TASK TO CARRY OUT:
The reply should be an exact transcription of every record.

+===+

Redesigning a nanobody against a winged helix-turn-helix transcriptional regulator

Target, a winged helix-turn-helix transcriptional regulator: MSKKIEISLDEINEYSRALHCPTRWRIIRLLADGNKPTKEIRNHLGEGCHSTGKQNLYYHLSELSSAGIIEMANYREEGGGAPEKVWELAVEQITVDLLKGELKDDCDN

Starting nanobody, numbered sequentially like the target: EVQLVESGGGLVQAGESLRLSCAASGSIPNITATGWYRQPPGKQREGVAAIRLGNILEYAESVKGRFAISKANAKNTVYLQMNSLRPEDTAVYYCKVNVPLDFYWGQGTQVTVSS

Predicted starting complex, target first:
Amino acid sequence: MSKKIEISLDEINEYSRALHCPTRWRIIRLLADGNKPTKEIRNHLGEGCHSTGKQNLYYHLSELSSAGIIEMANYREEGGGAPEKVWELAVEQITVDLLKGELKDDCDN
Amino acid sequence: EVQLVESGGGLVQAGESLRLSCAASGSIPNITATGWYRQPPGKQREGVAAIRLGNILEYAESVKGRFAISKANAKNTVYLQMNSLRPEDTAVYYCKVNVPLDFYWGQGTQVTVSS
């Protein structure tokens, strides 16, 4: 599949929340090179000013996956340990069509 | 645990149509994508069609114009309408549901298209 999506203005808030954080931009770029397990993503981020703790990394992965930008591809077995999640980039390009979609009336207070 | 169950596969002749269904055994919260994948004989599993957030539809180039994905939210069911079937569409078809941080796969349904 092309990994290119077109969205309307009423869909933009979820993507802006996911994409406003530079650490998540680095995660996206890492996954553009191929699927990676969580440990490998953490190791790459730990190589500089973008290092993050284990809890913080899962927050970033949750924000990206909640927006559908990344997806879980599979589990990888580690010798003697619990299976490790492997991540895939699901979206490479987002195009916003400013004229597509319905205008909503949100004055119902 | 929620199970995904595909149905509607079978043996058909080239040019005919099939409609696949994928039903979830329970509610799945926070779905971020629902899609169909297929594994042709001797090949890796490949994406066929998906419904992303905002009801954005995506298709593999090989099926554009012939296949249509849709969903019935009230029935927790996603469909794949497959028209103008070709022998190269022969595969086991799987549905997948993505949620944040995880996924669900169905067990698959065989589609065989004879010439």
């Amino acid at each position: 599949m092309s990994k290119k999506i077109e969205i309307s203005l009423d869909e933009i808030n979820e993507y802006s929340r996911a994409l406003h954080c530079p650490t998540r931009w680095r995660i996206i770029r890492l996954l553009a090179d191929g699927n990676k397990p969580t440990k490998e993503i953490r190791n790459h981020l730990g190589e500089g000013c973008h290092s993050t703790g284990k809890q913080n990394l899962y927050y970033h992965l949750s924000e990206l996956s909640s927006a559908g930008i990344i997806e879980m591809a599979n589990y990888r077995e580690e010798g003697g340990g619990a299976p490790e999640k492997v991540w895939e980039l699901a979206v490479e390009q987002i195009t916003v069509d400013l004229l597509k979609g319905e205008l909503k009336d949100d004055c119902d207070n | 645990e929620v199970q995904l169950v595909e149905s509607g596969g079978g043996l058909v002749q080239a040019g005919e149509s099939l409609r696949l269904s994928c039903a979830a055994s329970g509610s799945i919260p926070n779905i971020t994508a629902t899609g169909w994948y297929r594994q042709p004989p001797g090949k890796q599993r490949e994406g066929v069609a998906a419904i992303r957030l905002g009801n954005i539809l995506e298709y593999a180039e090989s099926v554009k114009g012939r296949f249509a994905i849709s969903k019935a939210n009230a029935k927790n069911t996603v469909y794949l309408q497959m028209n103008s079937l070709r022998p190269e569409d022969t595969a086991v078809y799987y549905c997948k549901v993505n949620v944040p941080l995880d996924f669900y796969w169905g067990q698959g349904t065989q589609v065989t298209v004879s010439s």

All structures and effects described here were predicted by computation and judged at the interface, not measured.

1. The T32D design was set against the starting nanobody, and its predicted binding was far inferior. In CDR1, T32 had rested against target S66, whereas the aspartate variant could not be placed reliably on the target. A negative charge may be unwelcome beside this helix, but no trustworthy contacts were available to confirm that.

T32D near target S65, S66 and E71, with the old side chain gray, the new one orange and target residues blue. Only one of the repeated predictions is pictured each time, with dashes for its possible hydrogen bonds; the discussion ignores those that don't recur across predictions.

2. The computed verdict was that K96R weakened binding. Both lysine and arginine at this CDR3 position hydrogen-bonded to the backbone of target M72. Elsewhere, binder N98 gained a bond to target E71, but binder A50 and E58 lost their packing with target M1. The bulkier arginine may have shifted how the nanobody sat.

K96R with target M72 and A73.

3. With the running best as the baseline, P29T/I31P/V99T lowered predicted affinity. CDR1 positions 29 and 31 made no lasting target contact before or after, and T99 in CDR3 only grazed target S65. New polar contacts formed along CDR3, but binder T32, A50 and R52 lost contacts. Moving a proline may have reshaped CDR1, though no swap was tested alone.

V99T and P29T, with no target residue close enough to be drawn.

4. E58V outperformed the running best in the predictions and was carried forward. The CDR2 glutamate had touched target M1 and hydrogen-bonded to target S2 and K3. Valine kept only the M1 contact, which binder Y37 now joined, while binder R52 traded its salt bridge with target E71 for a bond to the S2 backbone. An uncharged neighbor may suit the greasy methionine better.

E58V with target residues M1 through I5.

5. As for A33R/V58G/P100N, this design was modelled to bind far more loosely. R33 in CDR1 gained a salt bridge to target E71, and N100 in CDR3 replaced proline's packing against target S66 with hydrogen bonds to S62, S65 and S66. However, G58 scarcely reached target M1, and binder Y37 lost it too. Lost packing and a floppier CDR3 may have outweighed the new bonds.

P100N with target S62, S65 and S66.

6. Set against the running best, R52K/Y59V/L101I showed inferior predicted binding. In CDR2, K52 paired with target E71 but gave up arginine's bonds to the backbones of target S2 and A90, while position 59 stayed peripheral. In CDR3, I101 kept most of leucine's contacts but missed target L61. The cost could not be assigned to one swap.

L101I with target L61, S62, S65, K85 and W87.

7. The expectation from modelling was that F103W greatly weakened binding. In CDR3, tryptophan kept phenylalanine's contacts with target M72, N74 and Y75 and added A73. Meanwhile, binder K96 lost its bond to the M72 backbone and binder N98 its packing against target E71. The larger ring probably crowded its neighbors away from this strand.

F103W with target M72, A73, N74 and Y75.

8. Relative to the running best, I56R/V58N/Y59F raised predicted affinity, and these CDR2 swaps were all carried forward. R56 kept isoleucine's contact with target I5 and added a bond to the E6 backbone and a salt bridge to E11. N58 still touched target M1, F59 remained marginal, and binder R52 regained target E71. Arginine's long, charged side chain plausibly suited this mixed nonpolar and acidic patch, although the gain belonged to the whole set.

+===+

COMPLETED EXERCISE:
Redesigning a nanobody against a winged helix-turn-helix transcriptional regulator

Target, a winged helix-turn-helix transcriptional regulator: MSKKIEISLDEINEYSRALHCPTRWRIIRLLADGNKPTKEIRNHLGEGCHSTGKQNLYYHLSELSSAGIIEMANYREEGGGAPEKVWELAVEQITVDLLKGELKDDCDN

Starting nanobody, numbered sequentially like the target: EVQLVESGGGLVQAGESLRLSCAASGSIPNITATGWYRQPPGKQREGVAAIRLGNILEYAESVKGRFAISKANAKNTVYLQMNSLRPEDTAVYYCKVNVPLDFYWGQGTQVTVSS

Predicted starting complex, target first:
Amino acid sequence: MSKKIEISLDEINEYSRALHCPTRWRIIRLLADGNKPTKEIRNHLGEGCHSTGKQNLYYHLSELSSAGIIEMANYREEGGGAPEKVWELAVEQITVDLLKGELKDDCDN
Amino acid sequence: EVQLVESGGGLVQAGESLRLSCAASGSIPNITATGWYRQPPGKQREGVAAIRLGNILEYAESVKGRFAISKANAKNTVYLQMNSLRPEDTAVYYCKVNVPLDFYWGQGTQVTVSS
């Protein structure tokens, strides 16, 4: 599949929340090179000013996956340990069509 | 645990149509994508069609114009309408549901298209 999506203005808030954080931009770029397990993503981020703790990394992965930008591809077995999640980039390009979609009336207070 | 169950596969002749269904055994919260994948004989599993957030539809180039994905939210069911079937569409078809941080796969349904 092309990994290119077109969205309307009423869909933009979820993507802006996911994409406003530079650490998540680095995660996206890492996954553009191929699927990676969580440990490998953490190791790459730990190589500089973008290092993050284990809890913080899962927050970033949750924000990206909640927006559908990344997806879980599979589990990888580690010798003697619990299976490790492997991540895939699901979206490479987002195009916003400013004229597509319905205008909503949100004055119902 | 929620199970995904595909149905509607079978043996058909080239040019005919099939409609696949994928039903979830329970509610799945926070779905971020629902899609169909297929594994042709001797090949890796490949994406066929998906419904992303905002009801954005995506298709593999090989099926554009012939296949249509849709969903019935009230029935927790996603469909794949497959028209103008070709022998190269022969595969086991799987549905997948993505949620944040995880996924669900169905067990698959065989589609065989004879010439």
């Amino acid at each position: 599949m092309s990994k290119k999506i077109e969205i309307s203005l009423d869909e933009i808030n979820e993507y802006s929340r996911a994409l406003h954080c530079p650490t998540r931009w680095r995660i996206i770029r890492l996954l553009a090179d191929g699927n990676k397990p969580t440990k490998e993503i953490r190791n790459h981020l730990g190589e500089g000013c973008h290092s993050t703790g284990k809890q913080n990394l899962y927050y970033h992965l949750s924000e990206l996956s909640s927006a559908g930008i990344i997806e879980m591809a599979n589990y990888r077995e580690e010798g003697g340990g619990a299976p490790e999640k492997v991540w895939e980039l699901a979206v490479e390009q987002i195009t916003v069509d400013l004229l597509k979609g319905e205008l909503k009336d949100d004055c119902d207070n | 645990e929620v199970q995904l169950v595909e149905s509607g596969g079978g043996l058909v002749q080239a040019g005919e149509s099939l409609r696949l269904s994928c039903a979830a055994s329970g509610s799945i919260p926070n779905i971020t994508a629902t899609g169909w994948y297929r594994q042709p004989p001797g090949k890796q599993r490949e994406g066929v069609a998906a419904i992303r957030l905002g009801n954005i539809l995506e298709y593999a180039e090989s099926v554009k114009g012939r296949f249509a994905i849709s969903k019935a939210n009230a029935k927790n069911t996603v469909y794949l309408q497959m028209n103008s079937l070709r022998p190269e569409d022969t595969a086991v078809y799987y549905c997948k549901v993505n949620v944040p941080l995880d996924f669900y796969w169905g067990q698959g349904t065989q589609v065989t298209v004879s010439s």

All structures and effects described here were predicted by computation and judged at the interface, not measured.

1. The T32D design was set against the starting nanobody, and its predicted binding was far inferior. In CDR1, T32 had rested against target S66, whereas the aspartate variant could not be placed reliably on the target. A negative charge may be unwelcome beside this helix, but no trustworthy contacts were available to confirm that.

T32D near target S65, S66 and E71, with the old side chain gray, the new one orange and target residues blue. Only one of the repeated predictions is pictured each time, with dashes for its possible hydrogen bonds; the discussion ignores those that don't recur across predictions.

2. The computed verdict was that K96R weakened binding. Both lysine and arginine at this CDR3 position hydrogen-bonded to the backbone of target M72. Elsewhere, binder N98 gained a bond to target E71, but binder A50 and E58 lost their packing with target M1. The bulkier arginine may have shifted how the nanobody sat.

K96R with target M72 and A73.

3. With the running best as the baseline, P29T/I31P/V99T lowered predicted affinity. CDR1 positions 29 and 31 made no lasting target contact before or after, and T99 in CDR3 only grazed target S65. New polar contacts formed along CDR3, but binder T32, A50 and R52 lost contacts. Moving a proline may have reshaped CDR1, though no swap was tested alone.

V99T and P29T, with no target residue close enough to be drawn.

4. E58V outperformed the running best in the predictions and was carried forward. The CDR2 glutamate had touched target M1 and hydrogen-bonded to target S2 and K3. Valine kept only the M1 contact, which binder Y37 now joined, while binder R52 traded its salt bridge with target E71 for a bond to the S2 backbone. An uncharged neighbor may suit the greasy methionine better.

E58V with target residues M1 through I5.

5. As for A33R/V58G/P100N, this design was modelled to bind far more loosely. R33 in CDR1 gained a salt bridge to target E71, and N100 in CDR3 replaced proline's packing against target S66 with hydrogen bonds to S62, S65 and S66. However, G58 scarcely reached target M1, and binder Y37 lost it too. Lost packing and a floppier CDR3 may have outweighed the new bonds.

P100N with target S62, S65 and S66.

6. Set against the running best, R52K/Y59V/L101I showed inferior predicted binding. In CDR2, K52 paired with target E71 but gave up arginine's bonds to the backbones of target S2 and A90, while position 59 stayed peripheral. In CDR3, I101 kept most of leucine's contacts but missed target L61. The cost could not be assigned to one swap.

L101I with target L61, S62, S65, K85 and W87.

7. The expectation from modelling was that F103W greatly weakened binding. In CDR3, tryptophan kept phenylalanine's contacts with target M72, N74 and Y75 and added A73. Meanwhile, binder K96 lost its bond to the M72 backbone and binder N98 its packing against target E71. The larger ring probably crowded its neighbors away from this strand.

F103W with target M72, A73, N74 and Y75.

8. Relative to the running best, I56R/V58N/Y59F raised predicted affinity, and these CDR2 swaps were all carried forward. R56 kept isoleucine's contact with target I5 and added a bond to the E6 backbone and a salt bridge to E11. N58 still touched target M1, F59 remained marginal, and binder R52 regained target E71. Arginine's long, charged side chain plausibly suited this mixed nonpolar and acidic patch, although the gain belonged to the whole set.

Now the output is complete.